▶ [Data records]
'''

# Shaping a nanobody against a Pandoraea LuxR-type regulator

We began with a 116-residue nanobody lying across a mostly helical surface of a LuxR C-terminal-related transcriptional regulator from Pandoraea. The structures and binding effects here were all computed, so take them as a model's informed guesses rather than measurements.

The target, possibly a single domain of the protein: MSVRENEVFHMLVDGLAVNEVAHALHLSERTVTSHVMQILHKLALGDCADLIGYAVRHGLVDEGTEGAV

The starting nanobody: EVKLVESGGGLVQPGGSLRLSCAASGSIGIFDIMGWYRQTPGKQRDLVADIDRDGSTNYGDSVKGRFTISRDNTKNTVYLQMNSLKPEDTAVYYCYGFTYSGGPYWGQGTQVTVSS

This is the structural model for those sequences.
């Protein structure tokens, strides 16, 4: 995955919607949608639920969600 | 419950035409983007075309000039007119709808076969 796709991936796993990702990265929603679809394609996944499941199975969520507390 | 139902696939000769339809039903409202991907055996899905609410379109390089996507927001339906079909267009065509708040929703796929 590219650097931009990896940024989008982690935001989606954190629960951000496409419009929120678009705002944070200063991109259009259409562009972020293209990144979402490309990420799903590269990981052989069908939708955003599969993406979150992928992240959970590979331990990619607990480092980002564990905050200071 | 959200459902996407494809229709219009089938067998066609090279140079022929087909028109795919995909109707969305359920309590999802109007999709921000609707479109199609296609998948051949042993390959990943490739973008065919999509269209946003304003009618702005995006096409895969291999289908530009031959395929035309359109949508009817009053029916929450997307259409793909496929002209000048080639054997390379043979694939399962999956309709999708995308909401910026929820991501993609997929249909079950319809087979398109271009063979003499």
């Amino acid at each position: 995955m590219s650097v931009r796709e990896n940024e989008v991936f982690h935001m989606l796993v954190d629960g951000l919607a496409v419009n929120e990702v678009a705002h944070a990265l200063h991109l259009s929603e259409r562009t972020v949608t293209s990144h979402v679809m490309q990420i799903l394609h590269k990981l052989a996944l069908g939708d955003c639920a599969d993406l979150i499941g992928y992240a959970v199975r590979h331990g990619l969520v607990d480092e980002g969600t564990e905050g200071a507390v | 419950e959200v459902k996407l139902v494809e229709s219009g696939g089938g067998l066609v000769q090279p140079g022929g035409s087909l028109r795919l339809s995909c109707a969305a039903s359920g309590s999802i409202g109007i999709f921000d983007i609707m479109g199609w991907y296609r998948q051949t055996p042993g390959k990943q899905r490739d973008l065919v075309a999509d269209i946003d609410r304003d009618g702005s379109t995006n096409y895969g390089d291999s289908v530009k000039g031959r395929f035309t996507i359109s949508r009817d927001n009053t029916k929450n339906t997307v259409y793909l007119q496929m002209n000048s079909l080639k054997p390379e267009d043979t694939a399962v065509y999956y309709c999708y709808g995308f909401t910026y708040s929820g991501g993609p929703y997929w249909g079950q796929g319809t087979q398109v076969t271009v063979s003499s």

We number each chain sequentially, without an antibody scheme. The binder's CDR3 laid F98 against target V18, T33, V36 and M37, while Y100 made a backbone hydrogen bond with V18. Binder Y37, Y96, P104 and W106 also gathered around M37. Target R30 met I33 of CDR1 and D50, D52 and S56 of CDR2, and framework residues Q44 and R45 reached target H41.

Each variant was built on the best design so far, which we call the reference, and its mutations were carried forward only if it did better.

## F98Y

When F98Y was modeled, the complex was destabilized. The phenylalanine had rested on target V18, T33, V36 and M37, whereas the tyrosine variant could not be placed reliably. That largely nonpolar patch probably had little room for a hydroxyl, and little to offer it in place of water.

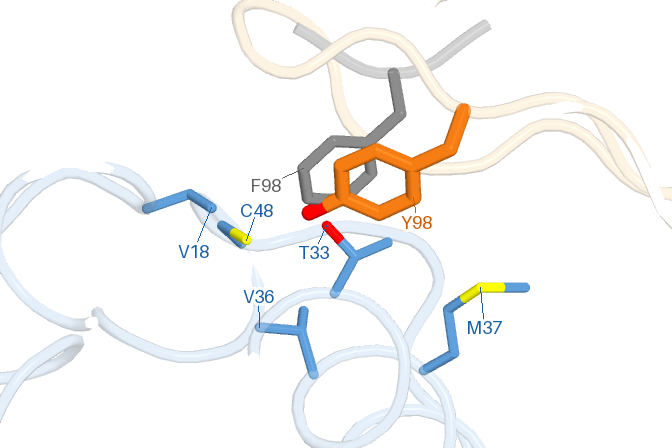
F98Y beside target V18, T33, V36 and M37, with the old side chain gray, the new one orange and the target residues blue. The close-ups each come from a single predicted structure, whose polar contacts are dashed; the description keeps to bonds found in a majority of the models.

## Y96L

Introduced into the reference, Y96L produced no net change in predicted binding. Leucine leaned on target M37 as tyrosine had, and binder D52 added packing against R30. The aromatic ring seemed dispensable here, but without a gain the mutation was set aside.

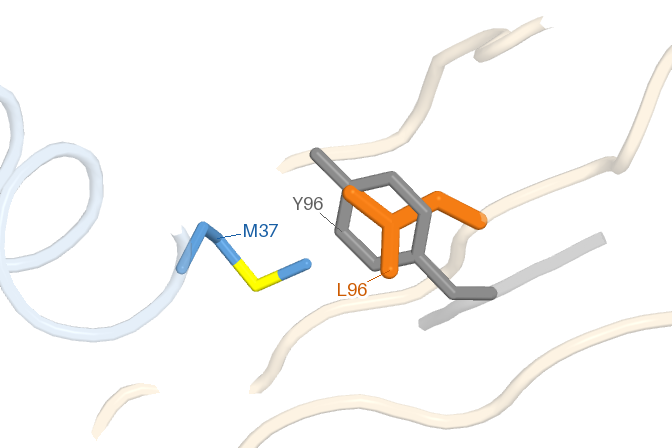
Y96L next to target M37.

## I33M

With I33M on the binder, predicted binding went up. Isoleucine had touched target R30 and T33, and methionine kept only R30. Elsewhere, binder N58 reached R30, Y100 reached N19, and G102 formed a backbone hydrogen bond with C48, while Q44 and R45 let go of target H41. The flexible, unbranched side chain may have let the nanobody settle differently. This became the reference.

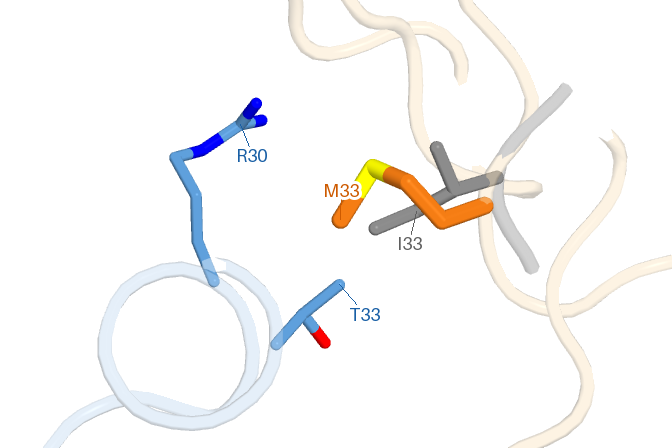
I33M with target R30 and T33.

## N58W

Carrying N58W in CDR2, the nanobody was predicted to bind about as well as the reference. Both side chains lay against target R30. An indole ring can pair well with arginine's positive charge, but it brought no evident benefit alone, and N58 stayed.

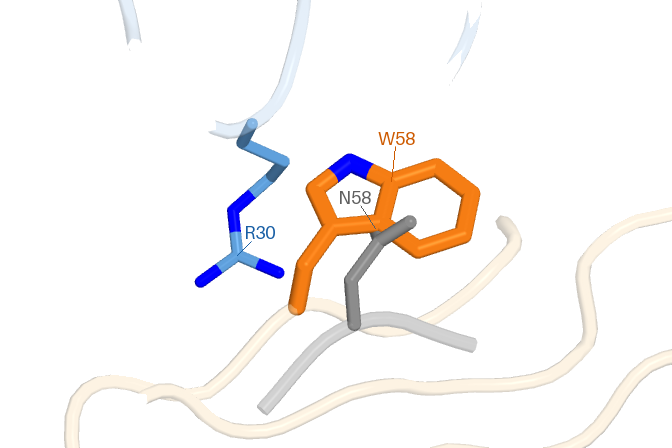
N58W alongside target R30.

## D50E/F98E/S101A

'''
'''

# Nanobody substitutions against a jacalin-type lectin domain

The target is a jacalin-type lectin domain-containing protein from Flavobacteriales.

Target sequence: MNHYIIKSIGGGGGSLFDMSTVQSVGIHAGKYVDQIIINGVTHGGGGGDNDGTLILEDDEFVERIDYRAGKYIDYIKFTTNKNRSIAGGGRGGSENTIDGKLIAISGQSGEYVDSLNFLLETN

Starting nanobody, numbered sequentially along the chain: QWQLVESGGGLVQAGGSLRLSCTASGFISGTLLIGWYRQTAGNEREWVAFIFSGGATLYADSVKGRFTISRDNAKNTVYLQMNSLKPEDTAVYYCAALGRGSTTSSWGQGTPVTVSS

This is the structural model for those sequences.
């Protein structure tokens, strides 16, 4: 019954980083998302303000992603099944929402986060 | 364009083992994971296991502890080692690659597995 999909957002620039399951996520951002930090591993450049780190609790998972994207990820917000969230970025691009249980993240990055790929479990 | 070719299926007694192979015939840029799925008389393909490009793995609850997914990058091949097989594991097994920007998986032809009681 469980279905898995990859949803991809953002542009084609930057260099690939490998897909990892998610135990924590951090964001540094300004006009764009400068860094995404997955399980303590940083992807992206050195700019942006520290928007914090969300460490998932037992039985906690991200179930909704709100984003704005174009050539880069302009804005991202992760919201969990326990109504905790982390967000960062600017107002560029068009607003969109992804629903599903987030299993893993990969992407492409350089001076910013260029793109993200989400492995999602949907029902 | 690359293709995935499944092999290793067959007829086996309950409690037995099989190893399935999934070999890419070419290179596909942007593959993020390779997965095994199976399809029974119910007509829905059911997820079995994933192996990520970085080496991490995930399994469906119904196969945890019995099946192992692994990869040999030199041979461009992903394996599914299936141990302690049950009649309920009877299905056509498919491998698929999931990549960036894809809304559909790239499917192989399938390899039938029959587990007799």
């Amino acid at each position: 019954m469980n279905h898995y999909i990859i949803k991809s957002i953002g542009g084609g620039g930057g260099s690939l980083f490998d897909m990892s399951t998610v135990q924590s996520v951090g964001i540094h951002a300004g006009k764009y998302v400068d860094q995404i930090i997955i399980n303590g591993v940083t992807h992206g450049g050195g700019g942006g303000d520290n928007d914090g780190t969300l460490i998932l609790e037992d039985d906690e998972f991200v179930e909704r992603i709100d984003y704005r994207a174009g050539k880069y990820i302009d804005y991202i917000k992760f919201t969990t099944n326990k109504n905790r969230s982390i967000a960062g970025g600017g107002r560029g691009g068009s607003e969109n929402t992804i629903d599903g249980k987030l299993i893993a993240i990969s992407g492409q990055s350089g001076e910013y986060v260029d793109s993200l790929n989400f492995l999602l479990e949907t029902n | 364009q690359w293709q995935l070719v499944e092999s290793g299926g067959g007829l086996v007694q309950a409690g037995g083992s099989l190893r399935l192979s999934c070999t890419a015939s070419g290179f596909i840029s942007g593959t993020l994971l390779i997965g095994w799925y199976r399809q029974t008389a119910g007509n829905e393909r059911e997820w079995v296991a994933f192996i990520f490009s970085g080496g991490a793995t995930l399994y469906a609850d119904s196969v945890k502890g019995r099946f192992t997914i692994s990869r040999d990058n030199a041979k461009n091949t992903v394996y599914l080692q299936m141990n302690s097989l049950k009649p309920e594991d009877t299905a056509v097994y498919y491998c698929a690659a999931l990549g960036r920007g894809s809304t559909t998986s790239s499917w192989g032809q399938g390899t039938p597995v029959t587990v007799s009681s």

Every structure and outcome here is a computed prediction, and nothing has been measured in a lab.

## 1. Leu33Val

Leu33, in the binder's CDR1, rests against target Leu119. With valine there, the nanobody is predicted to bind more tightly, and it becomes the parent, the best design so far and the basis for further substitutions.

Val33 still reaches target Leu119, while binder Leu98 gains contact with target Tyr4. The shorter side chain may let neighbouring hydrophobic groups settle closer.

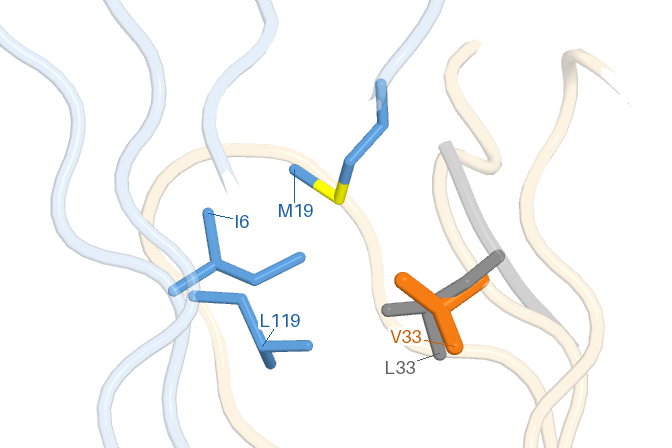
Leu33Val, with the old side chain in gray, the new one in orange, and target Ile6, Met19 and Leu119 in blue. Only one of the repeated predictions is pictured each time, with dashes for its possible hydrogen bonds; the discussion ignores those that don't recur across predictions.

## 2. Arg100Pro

'''
'''

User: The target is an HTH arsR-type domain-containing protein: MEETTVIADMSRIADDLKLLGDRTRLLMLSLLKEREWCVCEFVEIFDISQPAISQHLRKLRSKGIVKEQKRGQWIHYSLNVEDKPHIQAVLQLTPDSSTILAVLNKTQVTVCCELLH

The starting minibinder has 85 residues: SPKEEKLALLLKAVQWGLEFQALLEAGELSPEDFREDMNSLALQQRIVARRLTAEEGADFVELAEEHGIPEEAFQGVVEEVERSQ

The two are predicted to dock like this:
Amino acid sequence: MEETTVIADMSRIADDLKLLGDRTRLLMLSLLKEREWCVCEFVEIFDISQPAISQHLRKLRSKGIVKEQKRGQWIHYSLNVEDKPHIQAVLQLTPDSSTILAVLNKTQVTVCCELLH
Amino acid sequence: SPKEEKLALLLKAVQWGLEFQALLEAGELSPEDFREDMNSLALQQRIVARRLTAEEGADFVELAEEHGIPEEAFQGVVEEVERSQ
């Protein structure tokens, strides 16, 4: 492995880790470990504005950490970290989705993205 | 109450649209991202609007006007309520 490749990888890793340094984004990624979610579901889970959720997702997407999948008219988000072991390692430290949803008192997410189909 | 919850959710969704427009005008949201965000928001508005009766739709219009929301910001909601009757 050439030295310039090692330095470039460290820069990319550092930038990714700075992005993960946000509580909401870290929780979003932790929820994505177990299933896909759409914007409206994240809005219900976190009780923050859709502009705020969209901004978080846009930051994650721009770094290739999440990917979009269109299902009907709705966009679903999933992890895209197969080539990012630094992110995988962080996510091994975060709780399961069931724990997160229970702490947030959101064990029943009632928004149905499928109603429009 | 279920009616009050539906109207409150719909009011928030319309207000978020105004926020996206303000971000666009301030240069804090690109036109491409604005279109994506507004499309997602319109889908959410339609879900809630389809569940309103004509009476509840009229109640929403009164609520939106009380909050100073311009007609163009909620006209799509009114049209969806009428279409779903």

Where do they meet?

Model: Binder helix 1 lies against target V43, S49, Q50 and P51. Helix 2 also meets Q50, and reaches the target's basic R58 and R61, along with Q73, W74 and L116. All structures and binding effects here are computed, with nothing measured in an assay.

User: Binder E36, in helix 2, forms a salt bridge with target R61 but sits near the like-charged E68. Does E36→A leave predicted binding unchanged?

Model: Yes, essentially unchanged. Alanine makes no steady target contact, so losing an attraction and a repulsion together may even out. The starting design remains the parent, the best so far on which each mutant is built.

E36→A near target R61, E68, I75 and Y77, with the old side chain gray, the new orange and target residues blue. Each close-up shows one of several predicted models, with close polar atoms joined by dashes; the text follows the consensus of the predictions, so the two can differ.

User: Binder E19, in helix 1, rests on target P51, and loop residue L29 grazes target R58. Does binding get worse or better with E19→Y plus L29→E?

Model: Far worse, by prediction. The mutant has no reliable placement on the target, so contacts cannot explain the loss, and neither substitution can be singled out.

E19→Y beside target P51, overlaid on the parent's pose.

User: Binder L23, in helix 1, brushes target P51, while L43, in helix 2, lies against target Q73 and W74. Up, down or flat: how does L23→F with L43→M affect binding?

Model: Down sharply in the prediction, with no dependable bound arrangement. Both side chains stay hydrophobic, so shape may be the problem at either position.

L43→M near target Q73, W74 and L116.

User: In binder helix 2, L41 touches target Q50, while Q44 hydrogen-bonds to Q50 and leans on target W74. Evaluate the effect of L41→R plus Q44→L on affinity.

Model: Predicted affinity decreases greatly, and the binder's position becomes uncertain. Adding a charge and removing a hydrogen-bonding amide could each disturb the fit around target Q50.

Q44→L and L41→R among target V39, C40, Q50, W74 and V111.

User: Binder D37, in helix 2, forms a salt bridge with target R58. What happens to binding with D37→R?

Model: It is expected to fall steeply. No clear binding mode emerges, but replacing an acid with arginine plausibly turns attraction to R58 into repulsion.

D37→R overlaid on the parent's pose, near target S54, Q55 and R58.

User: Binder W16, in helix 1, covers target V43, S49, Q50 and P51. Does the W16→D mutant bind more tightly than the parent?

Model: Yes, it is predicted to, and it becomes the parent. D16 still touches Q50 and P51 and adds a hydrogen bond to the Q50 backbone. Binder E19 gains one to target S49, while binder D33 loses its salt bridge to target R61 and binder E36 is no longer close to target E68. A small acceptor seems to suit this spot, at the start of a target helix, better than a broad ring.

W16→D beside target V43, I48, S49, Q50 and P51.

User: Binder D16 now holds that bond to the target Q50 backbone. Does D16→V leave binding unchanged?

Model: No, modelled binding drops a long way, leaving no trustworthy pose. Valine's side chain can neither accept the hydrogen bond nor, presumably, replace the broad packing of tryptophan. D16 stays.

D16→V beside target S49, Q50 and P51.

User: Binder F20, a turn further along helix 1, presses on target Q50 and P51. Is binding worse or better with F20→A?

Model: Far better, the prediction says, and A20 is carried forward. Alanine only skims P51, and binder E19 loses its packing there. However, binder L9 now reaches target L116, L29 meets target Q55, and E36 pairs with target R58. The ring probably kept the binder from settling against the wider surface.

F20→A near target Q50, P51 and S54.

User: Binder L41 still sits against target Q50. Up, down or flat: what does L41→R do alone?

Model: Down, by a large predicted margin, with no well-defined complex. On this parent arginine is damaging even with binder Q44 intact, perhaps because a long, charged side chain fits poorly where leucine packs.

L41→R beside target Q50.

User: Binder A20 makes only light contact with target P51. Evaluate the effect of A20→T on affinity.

'''

▶ [Task goal] Every line in the data above that contains "nothing" needs to be copied.

▶ [Result of this task]
Every structure and outcome here is a computed prediction, and nothing has been measured in a lab.
Model: Binder helix 1 lies against target V43, S49, Q50 and P51. Helix 2 also meets Q50, and reaches the target's basic R58 and R61, along with Q73, W74 and L116. All structures and binding effects here are computed, with nothing measured in an assay.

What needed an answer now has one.